### Your instructions
What is needed is an exact copy of the entries below, with the pictures left out.

### Data records

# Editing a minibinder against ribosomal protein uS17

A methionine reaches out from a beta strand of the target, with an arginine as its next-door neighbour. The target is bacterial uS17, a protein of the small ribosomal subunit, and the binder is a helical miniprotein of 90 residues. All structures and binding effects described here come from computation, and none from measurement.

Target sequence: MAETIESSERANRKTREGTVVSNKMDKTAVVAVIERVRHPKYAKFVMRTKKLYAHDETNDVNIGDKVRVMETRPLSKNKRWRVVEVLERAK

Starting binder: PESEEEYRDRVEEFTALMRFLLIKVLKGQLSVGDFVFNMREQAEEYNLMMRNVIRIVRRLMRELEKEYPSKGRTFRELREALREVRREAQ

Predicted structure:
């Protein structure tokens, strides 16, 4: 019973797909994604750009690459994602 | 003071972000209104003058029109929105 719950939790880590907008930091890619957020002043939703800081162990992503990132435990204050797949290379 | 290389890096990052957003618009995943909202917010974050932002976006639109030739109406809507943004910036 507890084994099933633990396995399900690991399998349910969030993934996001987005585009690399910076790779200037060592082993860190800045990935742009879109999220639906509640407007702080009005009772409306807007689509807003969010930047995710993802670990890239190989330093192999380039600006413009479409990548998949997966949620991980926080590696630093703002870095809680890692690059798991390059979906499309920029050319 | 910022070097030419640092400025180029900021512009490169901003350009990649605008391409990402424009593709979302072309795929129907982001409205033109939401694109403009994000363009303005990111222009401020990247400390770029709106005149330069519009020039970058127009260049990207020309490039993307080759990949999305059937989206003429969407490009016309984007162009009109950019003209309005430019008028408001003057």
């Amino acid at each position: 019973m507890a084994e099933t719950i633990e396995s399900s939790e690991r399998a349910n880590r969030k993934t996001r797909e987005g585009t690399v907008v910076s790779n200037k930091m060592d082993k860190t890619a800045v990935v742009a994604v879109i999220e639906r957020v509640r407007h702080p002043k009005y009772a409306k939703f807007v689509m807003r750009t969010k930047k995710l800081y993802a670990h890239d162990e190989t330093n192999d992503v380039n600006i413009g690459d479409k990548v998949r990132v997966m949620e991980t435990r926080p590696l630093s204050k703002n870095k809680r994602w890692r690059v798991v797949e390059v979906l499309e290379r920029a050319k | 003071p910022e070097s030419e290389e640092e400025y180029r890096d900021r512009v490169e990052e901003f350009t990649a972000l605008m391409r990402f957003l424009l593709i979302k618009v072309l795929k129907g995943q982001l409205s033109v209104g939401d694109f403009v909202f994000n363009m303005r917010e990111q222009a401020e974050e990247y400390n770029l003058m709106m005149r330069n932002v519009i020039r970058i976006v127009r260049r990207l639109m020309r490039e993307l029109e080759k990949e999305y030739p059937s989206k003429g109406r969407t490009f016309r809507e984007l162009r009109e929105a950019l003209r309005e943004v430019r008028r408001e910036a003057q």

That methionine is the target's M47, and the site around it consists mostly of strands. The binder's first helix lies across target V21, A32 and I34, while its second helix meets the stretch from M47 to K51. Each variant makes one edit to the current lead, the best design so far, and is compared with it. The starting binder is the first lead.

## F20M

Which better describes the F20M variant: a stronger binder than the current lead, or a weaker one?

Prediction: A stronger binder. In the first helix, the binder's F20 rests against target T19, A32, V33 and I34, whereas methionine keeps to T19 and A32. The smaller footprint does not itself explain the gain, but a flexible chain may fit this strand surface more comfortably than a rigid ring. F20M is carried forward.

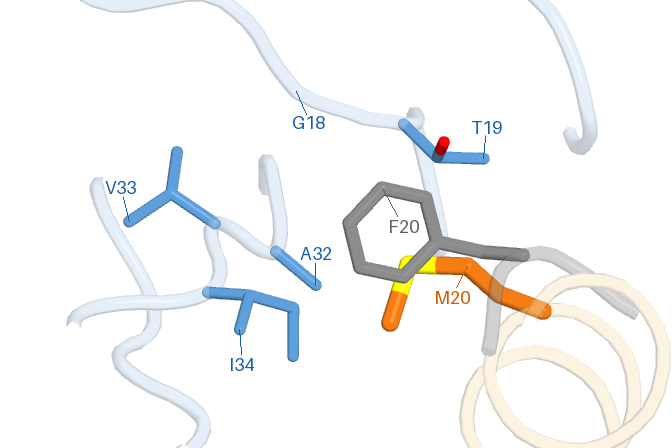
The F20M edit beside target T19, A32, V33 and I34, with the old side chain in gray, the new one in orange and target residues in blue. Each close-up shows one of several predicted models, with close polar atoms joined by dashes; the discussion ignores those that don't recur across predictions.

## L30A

### Final answer
# Editing a minibinder against ribosomal protein uS17

A methionine reaches out from a beta strand of the target, with an arginine as its next-door neighbour. The target is bacterial uS17, a protein of the small ribosomal subunit, and the binder is a helical miniprotein of 90 residues. All structures and binding effects described here come from computation, and none from measurement.

Target sequence: MAETIESSERANRKTREGTVVSNKMDKTAVVAVIERVRHPKYAKFVMRTKKLYAHDETNDVNIGDKVRVMETRPLSKNKRWRVVEVLERAK

Starting binder: PESEEEYRDRVEEFTALMRFLLIKVLKGQLSVGDFVFNMREQAEEYNLMMRNVIRIVRRLMRELEKEYPSKGRTFRELREALREVRREAQ

Predicted structure:
């Protein structure tokens, strides 16, 4: 019973797909994604750009690459994602 | 003071972000209104003058029109929105 719950939790880590907008930091890619957020002043939703800081162990992503990132435990204050797949290379 | 290389890096990052957003618009995943909202917010974050932002976006639109030739109406809507943004910036 507890084994099933633990396995399900690991399998349910969030993934996001987005585009690399910076790779200037060592082993860190800045990935742009879109999220639906509640407007702080009005009772409306807007689509807003969010930047995710993802670990890239190989330093192999380039600006413009479409990548998949997966949620991980926080590696630093703002870095809680890692690059798991390059979906499309920029050319 | 910022070097030419640092400025180029900021512009490169901003350009990649605008391409990402424009593709979302072309795929129907982001409205033109939401694109403009994000363009303005990111222009401020990247400390770029709106005149330069519009020039970058127009260049990207020309490039993307080759990949999305059937989206003429969407490009016309984007162009009109950019003209309005430019008028408001003057």
């Amino acid at each position: 019973m507890a084994e099933t719950i633990e396995s399900s939790e690991r399998a349910n880590r969030k993934t996001r797909e987005g585009t690399v907008v910076s790779n200037k930091m060592d082993k860190t890619a800045v990935v742009a994604v879109i999220e639906r957020v509640r407007h702080p002043k009005y009772a409306k939703f807007v689509m807003r750009t969010k930047k995710l800081y993802a670990h890239d162990e190989t330093n192999d992503v380039n600006i413009g690459d479409k990548v998949r990132v997966m949620e991980t435990r926080p590696l630093s204050k703002n870095k809680r994602w890692r690059v798991v797949e390059v979906l499309e290379r920029a050319k | 003071p910022e070097s030419e290389e640092e400025y180029r890096d900021r512009v490169e990052e901003f350009t990649a972000l605008m391409r990402f957003l424009l593709i979302k618009v072309l795929k129907g995943q982001l409205s033109v209104g939401d694109f403009v909202f994000n363009m303005r917010e990111q222009a401020e974050e990247y400390n770029l003058m709106m005149r330069n932002v519009i020039r970058i976006v127009r260049r990207l639109m020309r490039e993307l029109e080759k990949e999305y030739p059937s989206k003429g109406r969407t490009f016309r809507e984007l162009r009109e929105a950019l003209r309005e943004v430019r008028r408001e910036a003057q």

That methionine is the target's M47, and the site around it consists mostly of strands. The binder's first helix lies across target V21, A32 and I34, while its second helix meets the stretch from M47 to K51. Each variant makes one edit to the current lead, the best design so far, and is compared with it. The starting binder is the first lead.

## F20M

Which better describes the F20M variant: a stronger binder than the current lead, or a weaker one?

Prediction: A stronger binder. In the first helix, the binder's F20 rests against target T19, A32, V33 and I34, whereas methionine keeps to T19 and A32. The smaller footprint does not itself explain the gain, but a flexible chain may fit this strand surface more comfortably than a rigid ring. F20M is carried forward.

The F20M edit beside target T19, A32, V33 and I34, with the old side chain in gray, the new one in orange and target residues in blue. Each close-up shows one of several predicted models, with close polar atoms joined by dashes; the discussion ignores those that don't recur across predictions.

## L30A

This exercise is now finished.